Never one to mince words, Russian Prime Minister Vladimir Putin has laid down his views on national security policy. Like all his other articles in the Russian press of late -- articles that have to substitute for the absent presidential debates -- his recent piece in the newspaper Rossiiskaya Gazeta (and excerpted on Foreign Policy.com) was, above all, a campaign statement. Like any leader facing an election (and one need only to look to the U.S. Republican presidential nominees for confirmation), he sought to portray himself as a staunch patriot ready to defend his country's national interest. Appearing on the eve of Defender of the Fatherland Day, his long piece also made a pitch for the votes of military members and workers in the defense industry. "There is always a temptation to solve one's problems at somebody else's expense," Putin wrote. But, he continued, "We should not tempt anyone by our weakness." Yet, Putin's article is more than electoral rhetoric; it is a plan that is already being implemented. The problem with it is that it rests on the pessimistic conclusion that, in the 21st century, Russia's national security will need to be protected, above all, from the United States.

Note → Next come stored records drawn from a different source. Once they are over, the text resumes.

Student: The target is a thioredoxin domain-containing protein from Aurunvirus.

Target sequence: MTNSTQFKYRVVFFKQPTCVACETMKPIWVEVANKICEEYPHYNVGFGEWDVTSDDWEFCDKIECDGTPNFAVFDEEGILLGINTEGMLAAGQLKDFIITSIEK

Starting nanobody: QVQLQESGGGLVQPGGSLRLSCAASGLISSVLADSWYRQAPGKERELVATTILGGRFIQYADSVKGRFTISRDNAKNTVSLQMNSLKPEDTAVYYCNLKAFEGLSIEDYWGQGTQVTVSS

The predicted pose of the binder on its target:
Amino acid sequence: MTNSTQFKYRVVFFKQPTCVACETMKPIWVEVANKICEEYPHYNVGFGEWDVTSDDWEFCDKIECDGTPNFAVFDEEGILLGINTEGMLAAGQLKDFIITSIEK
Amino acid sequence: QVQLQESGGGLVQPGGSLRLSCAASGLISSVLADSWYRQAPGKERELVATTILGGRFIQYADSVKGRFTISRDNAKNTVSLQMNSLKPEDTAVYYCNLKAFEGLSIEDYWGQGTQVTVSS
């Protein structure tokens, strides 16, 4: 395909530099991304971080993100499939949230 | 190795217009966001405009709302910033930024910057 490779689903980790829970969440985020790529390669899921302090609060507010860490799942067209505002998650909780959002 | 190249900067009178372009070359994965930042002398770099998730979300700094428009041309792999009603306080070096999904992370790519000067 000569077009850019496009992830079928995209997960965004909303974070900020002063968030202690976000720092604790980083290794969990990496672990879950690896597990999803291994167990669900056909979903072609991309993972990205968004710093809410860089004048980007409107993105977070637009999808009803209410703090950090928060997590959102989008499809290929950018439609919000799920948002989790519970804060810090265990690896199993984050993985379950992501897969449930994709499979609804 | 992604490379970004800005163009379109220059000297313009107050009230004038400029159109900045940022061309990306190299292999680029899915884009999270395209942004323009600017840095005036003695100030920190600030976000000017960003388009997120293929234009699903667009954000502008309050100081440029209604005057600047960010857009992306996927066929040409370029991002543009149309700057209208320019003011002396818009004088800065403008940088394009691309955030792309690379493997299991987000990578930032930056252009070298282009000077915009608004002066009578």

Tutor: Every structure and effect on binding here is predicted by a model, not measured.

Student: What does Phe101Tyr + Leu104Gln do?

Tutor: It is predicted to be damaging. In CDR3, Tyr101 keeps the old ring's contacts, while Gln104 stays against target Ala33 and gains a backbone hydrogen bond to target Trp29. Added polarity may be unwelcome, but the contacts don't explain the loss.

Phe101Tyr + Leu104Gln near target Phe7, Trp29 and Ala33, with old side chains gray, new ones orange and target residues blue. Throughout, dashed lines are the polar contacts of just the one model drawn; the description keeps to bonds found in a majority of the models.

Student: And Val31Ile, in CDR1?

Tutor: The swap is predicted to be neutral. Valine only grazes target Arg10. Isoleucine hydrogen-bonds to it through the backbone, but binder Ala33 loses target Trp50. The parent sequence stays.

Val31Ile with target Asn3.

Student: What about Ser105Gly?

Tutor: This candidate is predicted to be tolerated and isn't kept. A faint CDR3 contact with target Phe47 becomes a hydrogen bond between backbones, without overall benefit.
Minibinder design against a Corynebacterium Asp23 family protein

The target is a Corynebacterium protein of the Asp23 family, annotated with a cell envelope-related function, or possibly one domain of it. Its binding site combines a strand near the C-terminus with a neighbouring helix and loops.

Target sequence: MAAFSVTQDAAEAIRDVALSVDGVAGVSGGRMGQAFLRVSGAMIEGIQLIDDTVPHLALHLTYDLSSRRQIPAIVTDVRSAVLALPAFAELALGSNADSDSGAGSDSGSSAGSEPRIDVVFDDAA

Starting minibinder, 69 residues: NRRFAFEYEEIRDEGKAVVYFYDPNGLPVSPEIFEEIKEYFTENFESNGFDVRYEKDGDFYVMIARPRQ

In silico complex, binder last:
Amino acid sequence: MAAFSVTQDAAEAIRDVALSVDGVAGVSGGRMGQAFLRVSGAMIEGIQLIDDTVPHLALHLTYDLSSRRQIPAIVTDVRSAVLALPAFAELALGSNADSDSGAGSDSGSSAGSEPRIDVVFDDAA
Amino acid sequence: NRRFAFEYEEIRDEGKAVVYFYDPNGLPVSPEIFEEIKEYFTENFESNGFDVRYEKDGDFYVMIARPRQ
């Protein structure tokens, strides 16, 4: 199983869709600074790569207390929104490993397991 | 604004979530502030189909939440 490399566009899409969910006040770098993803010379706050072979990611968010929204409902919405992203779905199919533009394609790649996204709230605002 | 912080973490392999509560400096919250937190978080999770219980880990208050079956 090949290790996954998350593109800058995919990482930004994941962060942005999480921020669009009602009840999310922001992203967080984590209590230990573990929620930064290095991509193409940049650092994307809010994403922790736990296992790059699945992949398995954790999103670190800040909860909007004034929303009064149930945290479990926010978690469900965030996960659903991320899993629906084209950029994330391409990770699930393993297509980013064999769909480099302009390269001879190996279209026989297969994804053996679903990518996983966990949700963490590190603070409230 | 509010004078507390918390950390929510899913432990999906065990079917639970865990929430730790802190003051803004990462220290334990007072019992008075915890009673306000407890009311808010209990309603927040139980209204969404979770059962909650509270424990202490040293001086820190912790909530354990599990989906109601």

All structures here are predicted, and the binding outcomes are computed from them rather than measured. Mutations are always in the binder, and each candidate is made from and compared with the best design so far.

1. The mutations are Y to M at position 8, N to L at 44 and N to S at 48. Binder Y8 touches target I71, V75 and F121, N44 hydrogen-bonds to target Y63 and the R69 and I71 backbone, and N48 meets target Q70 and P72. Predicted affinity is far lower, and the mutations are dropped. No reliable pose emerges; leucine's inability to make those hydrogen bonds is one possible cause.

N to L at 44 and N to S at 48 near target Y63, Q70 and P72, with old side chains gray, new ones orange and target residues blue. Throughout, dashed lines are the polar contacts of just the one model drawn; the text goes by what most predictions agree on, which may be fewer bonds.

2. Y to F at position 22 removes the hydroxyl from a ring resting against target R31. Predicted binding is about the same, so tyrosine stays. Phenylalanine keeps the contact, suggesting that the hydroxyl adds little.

There is no question that, in today's Russia, official anti-Americanism serves a useful domestic purpose. It seeks to discredit not just a few Russian liberals but the much more numerous anti-government protesters by portraying them as America's fifth column. There is no doubt either that the view of the United States as Russia's adversary reflects the legacy of the Cold War and, perhaps even more than that, the disappointment that followed the end of the 40-year confrontation, when Russia, having withdrawn its forces from a score of countries and slashed its military equipment purchases by 68 times in just one year (1992), turned itself into an international supplicant, living from one International Monetary Fund tranche to another. But there is also the fact that, at the beginning of each post-Soviet Russian presidency, the Kremlin leader reached out to his counterpart at the White House in an effort to strike an alliance with the United States, only to be brushed off.

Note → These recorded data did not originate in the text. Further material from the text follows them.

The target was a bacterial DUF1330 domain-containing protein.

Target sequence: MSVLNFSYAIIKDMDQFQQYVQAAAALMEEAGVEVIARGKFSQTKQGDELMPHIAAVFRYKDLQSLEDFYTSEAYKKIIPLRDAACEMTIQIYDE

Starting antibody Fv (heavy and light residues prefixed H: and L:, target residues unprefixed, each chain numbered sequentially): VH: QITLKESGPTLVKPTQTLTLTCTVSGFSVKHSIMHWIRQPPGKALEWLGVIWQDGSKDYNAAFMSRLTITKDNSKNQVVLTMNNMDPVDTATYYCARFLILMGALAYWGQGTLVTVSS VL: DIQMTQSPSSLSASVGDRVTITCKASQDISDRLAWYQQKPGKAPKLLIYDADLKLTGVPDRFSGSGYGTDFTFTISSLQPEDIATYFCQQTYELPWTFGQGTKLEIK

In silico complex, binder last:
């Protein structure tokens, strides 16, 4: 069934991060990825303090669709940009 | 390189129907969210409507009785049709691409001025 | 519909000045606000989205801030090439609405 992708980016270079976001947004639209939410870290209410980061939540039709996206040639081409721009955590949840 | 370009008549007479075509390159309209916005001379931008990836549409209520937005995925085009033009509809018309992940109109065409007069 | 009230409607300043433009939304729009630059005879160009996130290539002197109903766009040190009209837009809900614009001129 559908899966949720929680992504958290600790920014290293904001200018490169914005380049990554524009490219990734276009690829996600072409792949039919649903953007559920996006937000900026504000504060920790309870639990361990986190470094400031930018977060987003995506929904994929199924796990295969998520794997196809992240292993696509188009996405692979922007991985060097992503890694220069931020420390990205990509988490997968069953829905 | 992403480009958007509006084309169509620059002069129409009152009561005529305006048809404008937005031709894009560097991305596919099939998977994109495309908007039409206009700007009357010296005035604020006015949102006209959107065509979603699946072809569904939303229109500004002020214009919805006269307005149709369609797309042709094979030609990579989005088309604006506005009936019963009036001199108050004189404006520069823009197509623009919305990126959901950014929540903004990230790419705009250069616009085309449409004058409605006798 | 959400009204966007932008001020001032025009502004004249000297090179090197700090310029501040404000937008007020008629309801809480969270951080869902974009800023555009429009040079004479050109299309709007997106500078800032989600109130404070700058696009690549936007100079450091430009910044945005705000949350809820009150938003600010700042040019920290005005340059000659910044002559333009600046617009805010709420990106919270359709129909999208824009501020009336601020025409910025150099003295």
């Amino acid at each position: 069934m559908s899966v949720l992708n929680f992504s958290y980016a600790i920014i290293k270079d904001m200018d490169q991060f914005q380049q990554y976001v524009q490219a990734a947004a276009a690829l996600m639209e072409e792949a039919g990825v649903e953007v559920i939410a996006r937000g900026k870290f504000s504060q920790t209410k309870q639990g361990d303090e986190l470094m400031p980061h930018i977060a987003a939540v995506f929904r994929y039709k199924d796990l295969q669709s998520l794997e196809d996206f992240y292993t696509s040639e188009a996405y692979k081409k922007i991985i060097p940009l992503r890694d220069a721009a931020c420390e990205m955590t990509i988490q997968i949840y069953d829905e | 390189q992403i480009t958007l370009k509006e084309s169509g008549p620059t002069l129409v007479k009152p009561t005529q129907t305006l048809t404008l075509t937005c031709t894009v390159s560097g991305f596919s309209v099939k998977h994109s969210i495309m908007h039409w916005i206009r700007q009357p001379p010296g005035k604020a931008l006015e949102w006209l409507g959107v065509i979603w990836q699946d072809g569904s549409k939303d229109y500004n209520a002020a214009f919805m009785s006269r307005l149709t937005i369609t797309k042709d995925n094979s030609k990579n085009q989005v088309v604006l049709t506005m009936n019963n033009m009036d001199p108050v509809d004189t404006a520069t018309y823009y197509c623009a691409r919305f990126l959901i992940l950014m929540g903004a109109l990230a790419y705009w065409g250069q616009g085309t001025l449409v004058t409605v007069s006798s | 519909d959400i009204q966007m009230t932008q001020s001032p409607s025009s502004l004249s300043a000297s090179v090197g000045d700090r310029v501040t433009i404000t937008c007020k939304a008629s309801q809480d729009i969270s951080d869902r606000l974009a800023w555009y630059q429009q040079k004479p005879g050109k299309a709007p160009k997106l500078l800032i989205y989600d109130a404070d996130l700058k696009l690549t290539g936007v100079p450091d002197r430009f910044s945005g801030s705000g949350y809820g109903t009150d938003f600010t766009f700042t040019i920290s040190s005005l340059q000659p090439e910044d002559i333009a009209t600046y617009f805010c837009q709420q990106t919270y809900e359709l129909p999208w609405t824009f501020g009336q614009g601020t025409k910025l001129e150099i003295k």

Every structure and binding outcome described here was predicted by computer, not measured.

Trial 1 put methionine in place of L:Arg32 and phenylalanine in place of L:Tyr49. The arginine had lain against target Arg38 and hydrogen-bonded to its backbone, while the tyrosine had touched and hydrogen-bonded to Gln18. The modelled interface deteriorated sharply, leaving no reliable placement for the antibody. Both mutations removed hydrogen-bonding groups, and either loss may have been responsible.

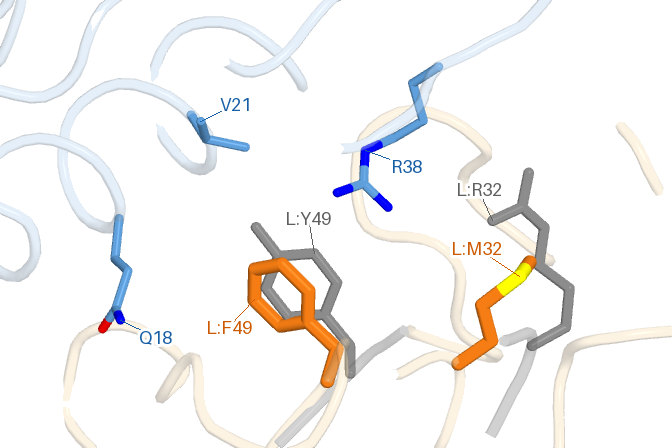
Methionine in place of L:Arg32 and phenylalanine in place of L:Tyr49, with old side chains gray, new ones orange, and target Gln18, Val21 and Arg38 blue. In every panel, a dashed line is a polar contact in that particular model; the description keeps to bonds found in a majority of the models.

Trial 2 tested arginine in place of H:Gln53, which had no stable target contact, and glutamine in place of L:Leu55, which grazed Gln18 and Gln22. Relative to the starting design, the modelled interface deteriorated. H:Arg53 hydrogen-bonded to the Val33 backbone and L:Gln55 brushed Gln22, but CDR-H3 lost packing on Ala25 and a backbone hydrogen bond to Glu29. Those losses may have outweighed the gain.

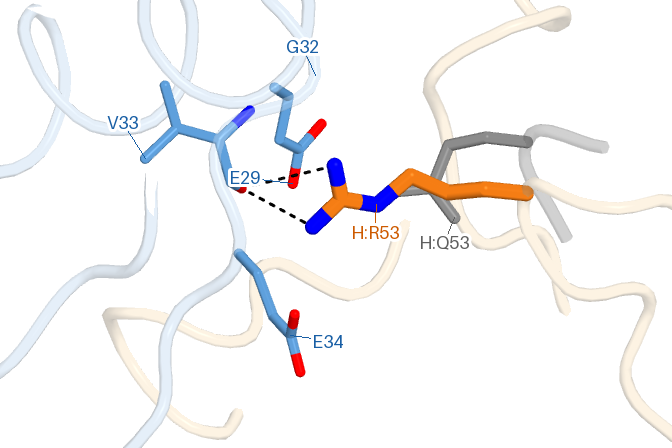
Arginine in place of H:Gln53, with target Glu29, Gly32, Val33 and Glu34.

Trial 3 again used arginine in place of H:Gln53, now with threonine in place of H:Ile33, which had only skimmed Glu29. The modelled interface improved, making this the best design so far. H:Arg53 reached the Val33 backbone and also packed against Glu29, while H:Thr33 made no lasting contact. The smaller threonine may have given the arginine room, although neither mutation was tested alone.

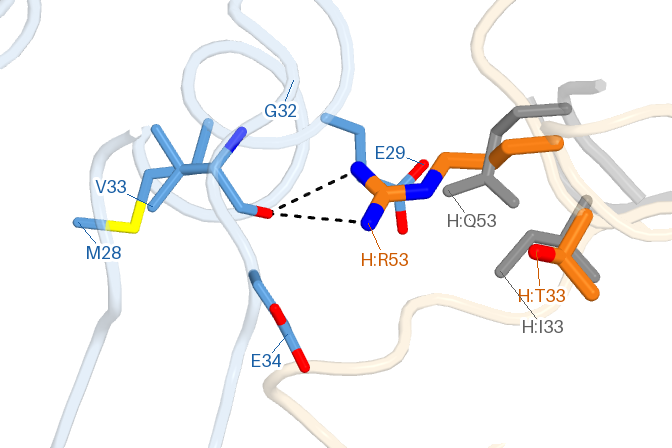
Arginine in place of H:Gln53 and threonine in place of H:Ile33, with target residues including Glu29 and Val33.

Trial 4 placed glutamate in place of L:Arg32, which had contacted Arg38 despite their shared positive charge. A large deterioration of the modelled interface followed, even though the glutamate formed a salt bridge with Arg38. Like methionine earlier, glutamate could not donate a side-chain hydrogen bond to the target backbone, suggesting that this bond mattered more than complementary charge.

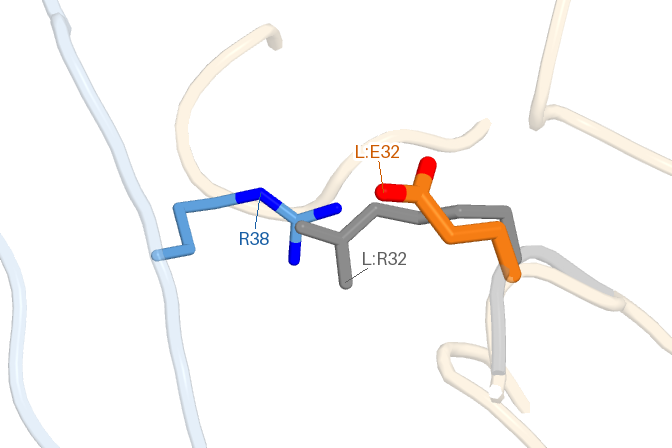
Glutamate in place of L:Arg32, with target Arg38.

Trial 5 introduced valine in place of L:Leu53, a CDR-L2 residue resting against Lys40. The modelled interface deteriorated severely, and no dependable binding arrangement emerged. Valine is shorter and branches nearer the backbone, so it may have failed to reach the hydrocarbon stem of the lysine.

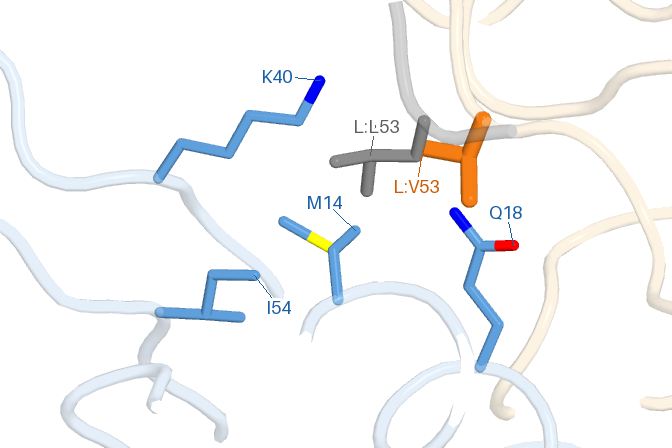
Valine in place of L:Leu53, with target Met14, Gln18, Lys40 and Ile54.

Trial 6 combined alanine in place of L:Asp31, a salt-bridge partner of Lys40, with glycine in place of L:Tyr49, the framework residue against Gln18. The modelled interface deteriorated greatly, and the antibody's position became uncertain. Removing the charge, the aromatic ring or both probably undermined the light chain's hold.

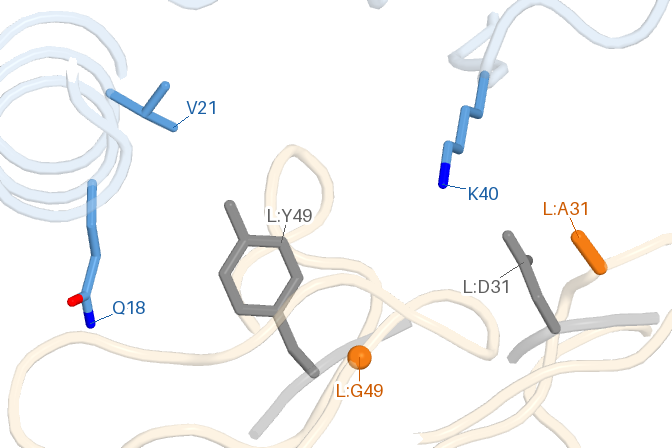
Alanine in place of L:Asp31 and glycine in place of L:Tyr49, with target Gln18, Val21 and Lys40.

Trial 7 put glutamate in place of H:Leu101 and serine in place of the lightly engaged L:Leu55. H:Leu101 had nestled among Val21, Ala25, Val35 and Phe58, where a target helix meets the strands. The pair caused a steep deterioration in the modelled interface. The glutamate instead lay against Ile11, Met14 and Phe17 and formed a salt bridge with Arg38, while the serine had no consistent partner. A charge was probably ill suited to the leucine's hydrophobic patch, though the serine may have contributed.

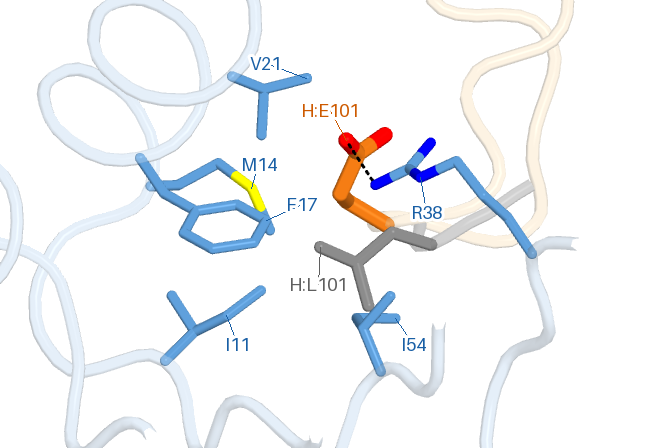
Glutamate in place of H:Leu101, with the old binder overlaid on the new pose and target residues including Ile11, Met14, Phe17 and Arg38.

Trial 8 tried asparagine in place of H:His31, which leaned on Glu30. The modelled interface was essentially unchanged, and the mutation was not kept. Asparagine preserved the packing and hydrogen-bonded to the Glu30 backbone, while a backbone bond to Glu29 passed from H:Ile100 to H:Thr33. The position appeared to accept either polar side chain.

Boris Yeltsin, in 1992, sought a formal alliance with Washington, only to be told, by George H.W. Bush, that with the Cold War over there was no need for new alliances anymore. When, however, the existing alliance, NATO, started to expand eastward, under Bill Clinton, Russia was only told not to worry. Rhetorically, the door was left open for Russia, but in reality Moscow's accession was never seriously considered. No wonder that Yeltsin's parting message to Clinton, in late 1999, was "never to forget, not for a minute," that Russia was still a nuclear superpower.
It is little mentioned these days that when Putin became president in 2000, he was determined to do what had eluded Yeltsin. Privately but very directly, he aspired to Russia's membership in NATO -- not to destroy it from the inside, as many readily suspected, but to cement the relationship with the United States, whose primacy Putin then was prepared to implicitly recognize. In the crucial first stage of the Afghanistan operation, Russia de facto became an ally of the United States. In an effort to build a strong security relationship with Washington, Putin chose not to respond to George W. Bush's unilateral withdrawal from the 1972 Anti-Ballistic Missile Treaty that Moscow had always regarded as a bedrock of strategic stability, and he tolerated a U.S. military presence in the former Soviet Central Asia and Georgia. From mid-2002, however, the Bush White House became focused on Iraq, and Russia was left lying by the wayside. Putin gave vent to his pent-up frustration five years later in his famous Munich speech in which he denounced the United States, whose power refused to "recognize any borders in this world."